The phase 2 report (there are three proposed phases the project) was released in April, 2025, and contains the Working Group’s proposed reforms. The Working Group is accepting comments and suggestions on the reforms until June 16, 2025. If you’re thinking about sending in your thoughts, here are a few tips we pulled out of their report:
- Early submissions (i.e., before June 16, 2025) are encouraged.
- Your submission may be disclosable under the Freedom of Information and Protection of Privacy Act.
- Fruitful submissions will understand the Working Group’s mandate.
The unassailable foundation of the proposal is that it is not an option to maintain the status quo. Small changes to the rules are insufficient to create the mandated changes. The Working Group (citing Chief Justice Wagner) and is pursuing “good justice for everyone, not perfect justice for a lucky few.” The Working Group already knows that the current system works for a select few and they expect those parties to be resistant to change.
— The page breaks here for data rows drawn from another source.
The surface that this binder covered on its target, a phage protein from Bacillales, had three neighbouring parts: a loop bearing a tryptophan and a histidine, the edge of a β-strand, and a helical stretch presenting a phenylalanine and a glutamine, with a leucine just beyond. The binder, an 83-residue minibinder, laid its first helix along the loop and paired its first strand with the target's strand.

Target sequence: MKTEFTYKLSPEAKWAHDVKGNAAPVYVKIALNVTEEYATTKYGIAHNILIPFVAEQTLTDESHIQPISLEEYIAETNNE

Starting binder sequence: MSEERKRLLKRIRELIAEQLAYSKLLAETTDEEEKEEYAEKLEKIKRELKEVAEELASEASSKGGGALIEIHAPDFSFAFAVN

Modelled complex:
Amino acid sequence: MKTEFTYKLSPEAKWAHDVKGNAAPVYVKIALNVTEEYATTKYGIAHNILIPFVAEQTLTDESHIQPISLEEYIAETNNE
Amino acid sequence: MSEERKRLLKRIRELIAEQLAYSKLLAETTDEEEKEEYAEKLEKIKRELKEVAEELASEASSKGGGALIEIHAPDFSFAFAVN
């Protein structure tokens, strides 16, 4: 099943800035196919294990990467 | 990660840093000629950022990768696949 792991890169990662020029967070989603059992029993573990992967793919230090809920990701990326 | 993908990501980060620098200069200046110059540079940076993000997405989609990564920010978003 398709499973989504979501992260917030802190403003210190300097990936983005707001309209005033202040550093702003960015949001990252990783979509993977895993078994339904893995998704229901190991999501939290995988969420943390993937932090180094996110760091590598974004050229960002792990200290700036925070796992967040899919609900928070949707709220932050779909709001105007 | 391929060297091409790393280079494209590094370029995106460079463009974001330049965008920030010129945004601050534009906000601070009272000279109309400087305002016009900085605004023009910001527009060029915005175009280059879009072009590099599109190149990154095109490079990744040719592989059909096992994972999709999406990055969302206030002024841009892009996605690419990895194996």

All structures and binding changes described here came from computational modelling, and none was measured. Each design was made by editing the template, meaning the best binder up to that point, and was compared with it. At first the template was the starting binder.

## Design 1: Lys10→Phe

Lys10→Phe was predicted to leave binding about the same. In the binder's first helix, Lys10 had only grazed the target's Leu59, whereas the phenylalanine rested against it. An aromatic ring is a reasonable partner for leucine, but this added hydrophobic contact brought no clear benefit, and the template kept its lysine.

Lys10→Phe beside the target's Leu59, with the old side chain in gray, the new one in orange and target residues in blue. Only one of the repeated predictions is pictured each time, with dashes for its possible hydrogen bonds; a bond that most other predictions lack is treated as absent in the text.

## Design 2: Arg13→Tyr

The Working Group has already completed a year of consultations.
In other words, the working group is not looking for submissions that protest the need for changes, or that critique the changes as ‘experimental.’ The Working Group makes a point of stating that ‘The core elements of the proposed reforms have been successfully implemented in other jurisdictions, including the U.K., Australia, New Zealand, and Singapore, as well as in various national and international arbitration models.’
- Read the whole consultation paper before forming conclusions about any one part
The changes reflect a shift away from the use of motions and a change to a robust “up-front evidence model.” A few of the proposed changes include:
- A pre-litigation protocol for certain types of cases, notably personal injury claims, debt collection claims, and disputes about the validity of a testamentary instruments
- A single, online, form for all proceedings, whether previously commenced by Statement of Claim or Notice of Application
- No oral examinations for discovery
- A standard timetable, amendable on consent under some circumstances, that governs the exchange of pleadings, witness statements, affidavits of documents, and timetables for expert evidence
- Mandatory mediation in matters not proceeding on a summary basis
- Binding judicial dispute resolution for straightforward civil cases, where the parties consent
- Expert evidence reforms, e.g., pre-trial conferences for opposing litigation experts, joint litigation experts presumptively required for some issues including capacity determinations, codifying White Burgess.
- A ‘Delay Penalty’ for missed interim deadlines
- An exhaustive list of final orders that have a right of appeal without leave
- If you identify a problem, don’t stop there – propose a solution, too.